## ABOUT THIS TASK
The output should be the records themselves, given again exactly.

## RECORDS FOR THIS EXERCISE
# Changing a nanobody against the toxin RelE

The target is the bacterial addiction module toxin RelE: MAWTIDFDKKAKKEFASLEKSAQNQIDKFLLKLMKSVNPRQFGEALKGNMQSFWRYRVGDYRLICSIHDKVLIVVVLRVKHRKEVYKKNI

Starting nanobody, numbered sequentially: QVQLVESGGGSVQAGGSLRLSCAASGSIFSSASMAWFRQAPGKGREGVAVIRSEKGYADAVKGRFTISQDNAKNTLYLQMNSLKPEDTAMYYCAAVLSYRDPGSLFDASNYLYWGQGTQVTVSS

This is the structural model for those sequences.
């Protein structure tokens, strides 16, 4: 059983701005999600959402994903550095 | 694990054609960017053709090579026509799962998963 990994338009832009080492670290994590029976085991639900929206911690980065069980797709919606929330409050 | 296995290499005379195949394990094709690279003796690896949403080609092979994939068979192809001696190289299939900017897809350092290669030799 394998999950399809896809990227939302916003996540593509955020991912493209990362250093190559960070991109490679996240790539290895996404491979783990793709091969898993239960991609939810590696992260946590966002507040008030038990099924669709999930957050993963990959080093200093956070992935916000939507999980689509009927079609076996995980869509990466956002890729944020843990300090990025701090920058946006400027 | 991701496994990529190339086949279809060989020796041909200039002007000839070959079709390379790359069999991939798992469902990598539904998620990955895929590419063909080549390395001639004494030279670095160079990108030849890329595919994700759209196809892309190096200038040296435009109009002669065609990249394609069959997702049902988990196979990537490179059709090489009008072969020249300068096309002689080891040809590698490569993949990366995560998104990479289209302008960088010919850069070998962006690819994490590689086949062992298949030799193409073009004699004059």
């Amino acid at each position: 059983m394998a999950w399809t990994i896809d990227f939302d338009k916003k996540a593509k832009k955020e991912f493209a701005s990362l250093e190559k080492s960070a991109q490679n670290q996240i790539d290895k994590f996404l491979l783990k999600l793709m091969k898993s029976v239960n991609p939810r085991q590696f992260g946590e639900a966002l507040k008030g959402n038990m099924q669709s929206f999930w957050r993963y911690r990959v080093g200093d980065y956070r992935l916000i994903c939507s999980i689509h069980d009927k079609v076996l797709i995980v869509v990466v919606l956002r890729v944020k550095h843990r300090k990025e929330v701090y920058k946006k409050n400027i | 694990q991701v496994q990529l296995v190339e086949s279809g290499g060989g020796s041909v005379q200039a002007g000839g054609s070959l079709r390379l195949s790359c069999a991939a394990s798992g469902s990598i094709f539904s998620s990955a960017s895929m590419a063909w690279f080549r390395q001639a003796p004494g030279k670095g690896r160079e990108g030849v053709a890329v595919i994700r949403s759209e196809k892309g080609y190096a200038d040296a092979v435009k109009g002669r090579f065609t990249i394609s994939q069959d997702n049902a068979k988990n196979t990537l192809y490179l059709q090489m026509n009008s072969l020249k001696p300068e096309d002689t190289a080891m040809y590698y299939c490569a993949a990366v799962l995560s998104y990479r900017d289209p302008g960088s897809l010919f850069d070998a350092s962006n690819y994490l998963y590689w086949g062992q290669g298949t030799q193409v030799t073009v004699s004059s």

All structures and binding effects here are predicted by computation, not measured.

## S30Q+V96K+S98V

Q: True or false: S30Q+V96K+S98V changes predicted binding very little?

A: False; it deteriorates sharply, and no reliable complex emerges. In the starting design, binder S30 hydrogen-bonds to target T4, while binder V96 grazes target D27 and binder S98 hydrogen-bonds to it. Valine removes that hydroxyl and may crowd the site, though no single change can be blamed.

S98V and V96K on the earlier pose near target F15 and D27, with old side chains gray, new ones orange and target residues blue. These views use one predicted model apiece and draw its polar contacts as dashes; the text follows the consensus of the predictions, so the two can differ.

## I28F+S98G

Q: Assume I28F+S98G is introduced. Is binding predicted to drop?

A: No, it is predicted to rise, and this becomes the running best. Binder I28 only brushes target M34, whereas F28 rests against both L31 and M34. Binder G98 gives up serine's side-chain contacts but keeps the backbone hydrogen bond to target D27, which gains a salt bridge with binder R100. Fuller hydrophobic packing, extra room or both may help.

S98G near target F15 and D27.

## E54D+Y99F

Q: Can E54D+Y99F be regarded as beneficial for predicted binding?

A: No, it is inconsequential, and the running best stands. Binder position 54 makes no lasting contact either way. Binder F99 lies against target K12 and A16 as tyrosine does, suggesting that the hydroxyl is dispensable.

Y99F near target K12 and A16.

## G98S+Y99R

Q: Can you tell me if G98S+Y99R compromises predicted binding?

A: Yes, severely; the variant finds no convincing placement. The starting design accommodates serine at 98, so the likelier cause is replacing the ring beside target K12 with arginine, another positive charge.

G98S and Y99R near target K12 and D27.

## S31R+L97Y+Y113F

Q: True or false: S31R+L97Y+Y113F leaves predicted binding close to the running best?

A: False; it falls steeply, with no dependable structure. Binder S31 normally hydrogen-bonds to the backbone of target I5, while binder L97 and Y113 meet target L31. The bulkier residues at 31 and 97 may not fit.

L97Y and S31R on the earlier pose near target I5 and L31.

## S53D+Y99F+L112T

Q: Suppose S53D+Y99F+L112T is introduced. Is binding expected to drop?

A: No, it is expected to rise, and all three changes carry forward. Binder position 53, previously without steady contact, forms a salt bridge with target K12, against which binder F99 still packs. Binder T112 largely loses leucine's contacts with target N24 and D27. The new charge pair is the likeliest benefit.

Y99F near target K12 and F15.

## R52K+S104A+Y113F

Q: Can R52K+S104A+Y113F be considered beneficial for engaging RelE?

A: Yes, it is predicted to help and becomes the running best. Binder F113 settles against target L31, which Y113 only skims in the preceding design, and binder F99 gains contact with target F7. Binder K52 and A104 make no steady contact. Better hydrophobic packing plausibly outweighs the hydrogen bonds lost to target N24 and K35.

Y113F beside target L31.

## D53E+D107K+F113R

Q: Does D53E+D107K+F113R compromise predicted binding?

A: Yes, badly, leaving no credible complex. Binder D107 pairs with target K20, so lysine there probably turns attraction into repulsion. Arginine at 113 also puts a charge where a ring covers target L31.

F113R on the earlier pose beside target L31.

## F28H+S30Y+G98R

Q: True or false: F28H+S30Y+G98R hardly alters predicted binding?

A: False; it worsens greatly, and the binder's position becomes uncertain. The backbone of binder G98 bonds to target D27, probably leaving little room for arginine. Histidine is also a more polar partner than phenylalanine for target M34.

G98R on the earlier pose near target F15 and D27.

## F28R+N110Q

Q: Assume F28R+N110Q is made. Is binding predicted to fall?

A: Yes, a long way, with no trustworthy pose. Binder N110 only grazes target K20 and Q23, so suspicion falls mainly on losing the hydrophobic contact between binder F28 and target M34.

## TASK SOLUTION
# Changing a nanobody against the toxin RelE

The target is the bacterial addiction module toxin RelE: MAWTIDFDKKAKKEFASLEKSAQNQIDKFLLKLMKSVNPRQFGEALKGNMQSFWRYRVGDYRLICSIHDKVLIVVVLRVKHRKEVYKKNI

Starting nanobody, numbered sequentially: QVQLVESGGGSVQAGGSLRLSCAASGSIFSSASMAWFRQAPGKGREGVAVIRSEKGYADAVKGRFTISQDNAKNTLYLQMNSLKPEDTAMYYCAAVLSYRDPGSLFDASNYLYWGQGTQVTVSS

This is the structural model for those sequences.
């Protein structure tokens, strides 16, 4: 059983701005999600959402994903550095 | 694990054609960017053709090579026509799962998963 990994338009832009080492670290994590029976085991639900929206911690980065069980797709919606929330409050 | 296995290499005379195949394990094709690279003796690896949403080609092979994939068979192809001696190289299939900017897809350092290669030799 394998999950399809896809990227939302916003996540593509955020991912493209990362250093190559960070991109490679996240790539290895996404491979783990793709091969898993239960991609939810590696992260946590966002507040008030038990099924669709999930957050993963990959080093200093956070992935916000939507999980689509009927079609076996995980869509990466956002890729944020843990300090990025701090920058946006400027 | 991701496994990529190339086949279809060989020796041909200039002007000839070959079709390379790359069999991939798992469902990598539904998620990955895929590419063909080549390395001639004494030279670095160079990108030849890329595919994700759209196809892309190096200038040296435009109009002669065609990249394609069959997702049902988990196979990537490179059709090489009008072969020249300068096309002689080891040809590698490569993949990366995560998104990479289209302008960088010919850069070998962006690819994490590689086949062992298949030799193409073009004699004059």
């Amino acid at each position: 059983m394998a999950w399809t990994i896809d990227f939302d338009k916003k996540a593509k832009k955020e991912f493209a701005s990362l250093e190559k080492s960070a991109q490679n670290q996240i790539d290895k994590f996404l491979l783990k999600l793709m091969k898993s029976v239960n991609p939810r085991q590696f992260g946590e639900a966002l507040k008030g959402n038990m099924q669709s929206f999930w957050r993963y911690r990959v080093g200093d980065y956070r992935l916000i994903c939507s999980i689509h069980d009927k079609v076996l797709i995980v869509v990466v919606l956002r890729v944020k550095h843990r300090k990025e929330v701090y920058k946006k409050n400027i | 694990q991701v496994q990529l296995v190339e086949s279809g290499g060989g020796s041909v005379q200039a002007g000839g054609s070959l079709r390379l195949s790359c069999a991939a394990s798992g469902s990598i094709f539904s998620s990955a960017s895929m590419a063909w690279f080549r390395q001639a003796p004494g030279k670095g690896r160079e990108g030849v053709a890329v595919i994700r949403s759209e196809k892309g080609y190096a200038d040296a092979v435009k109009g002669r090579f065609t990249i394609s994939q069959d997702n049902a068979k988990n196979t990537l192809y490179l059709q090489m026509n009008s072969l020249k001696p300068e096309d002689t190289a080891m040809y590698y299939c490569a993949a990366v799962l995560s998104y990479r900017d289209p302008g960088s897809l010919f850069d070998a350092s962006n690819y994490l998963y590689w086949g062992q290669g298949t030799q193409v030799t073009v004699s004059s």

All structures and binding effects here are predicted by computation, not measured.

## S30Q+V96K+S98V

Q: True or false: S30Q+V96K+S98V changes predicted binding very little?

A: False; it deteriorates sharply, and no reliable complex emerges. In the starting design, binder S30 hydrogen-bonds to target T4, while binder V96 grazes target D27 and binder S98 hydrogen-bonds to it. Valine removes that hydroxyl and may crowd the site, though no single change can be blamed.

S98V and V96K on the earlier pose near target F15 and D27, with old side chains gray, new ones orange and target residues blue. These views use one predicted model apiece and draw its polar contacts as dashes; the text follows the consensus of the predictions, so the two can differ.

## I28F+S98G

Q: Assume I28F+S98G is introduced. Is binding predicted to drop?

A: No, it is predicted to rise, and this becomes the running best. Binder I28 only brushes target M34, whereas F28 rests against both L31 and M34. Binder G98 gives up serine's side-chain contacts but keeps the backbone hydrogen bond to target D27, which gains a salt bridge with binder R100. Fuller hydrophobic packing, extra room or both may help.

S98G near target F15 and D27.

## E54D+Y99F

Q: Can E54D+Y99F be regarded as beneficial for predicted binding?

A: No, it is inconsequential, and the running best stands. Binder position 54 makes no lasting contact either way. Binder F99 lies against target K12 and A16 as tyrosine does, suggesting that the hydroxyl is dispensable.

Y99F near target K12 and A16.

## G98S+Y99R

Q: Can you tell me if G98S+Y99R compromises predicted binding?

A: Yes, severely; the variant finds no convincing placement. The starting design accommodates serine at 98, so the likelier cause is replacing the ring beside target K12 with arginine, another positive charge.

G98S and Y99R near target K12 and D27.

## S31R+L97Y+Y113F

Q: True or false: S31R+L97Y+Y113F leaves predicted binding close to the running best?

A: False; it falls steeply, with no dependable structure. Binder S31 normally hydrogen-bonds to the backbone of target I5, while binder L97 and Y113 meet target L31. The bulkier residues at 31 and 97 may not fit.

L97Y and S31R on the earlier pose near target I5 and L31.

## S53D+Y99F+L112T

Q: Suppose S53D+Y99F+L112T is introduced. Is binding expected to drop?

A: No, it is expected to rise, and all three changes carry forward. Binder position 53, previously without steady contact, forms a salt bridge with target K12, against which binder F99 still packs. Binder T112 largely loses leucine's contacts with target N24 and D27. The new charge pair is the likeliest benefit.

Y99F near target K12 and F15.

## R52K+S104A+Y113F

Q: Can R52K+S104A+Y113F be considered beneficial for engaging RelE?

A: Yes, it is predicted to help and becomes the running best. Binder F113 settles against target L31, which Y113 only skims in the preceding design, and binder F99 gains contact with target F7. Binder K52 and A104 make no steady contact. Better hydrophobic packing plausibly outweighs the hydrogen bonds lost to target N24 and K35.

Y113F beside target L31.

## D53E+D107K+F113R

Q: Does D53E+D107K+F113R compromise predicted binding?

A: Yes, badly, leaving no credible complex. Binder D107 pairs with target K20, so lysine there probably turns attraction into repulsion. Arginine at 113 also puts a charge where a ring covers target L31.

F113R on the earlier pose beside target L31.

## F28H+S30Y+G98R

Q: True or false: F28H+S30Y+G98R hardly alters predicted binding?

A: False; it worsens greatly, and the binder's position becomes uncertain. The backbone of binder G98 bonds to target D27, probably leaving little room for arginine. Histidine is also a more polar partner than phenylalanine for target M34.

G98R on the earlier pose near target F15 and D27.

## F28R+N110Q

Q: Assume F28R+N110Q is made. Is binding predicted to fall?

A: Yes, a long way, with no trustworthy pose. Binder N110 only grazes target K20 and Q23, so suspicion falls mainly on losing the hydrophobic contact between binder F28 and target M34.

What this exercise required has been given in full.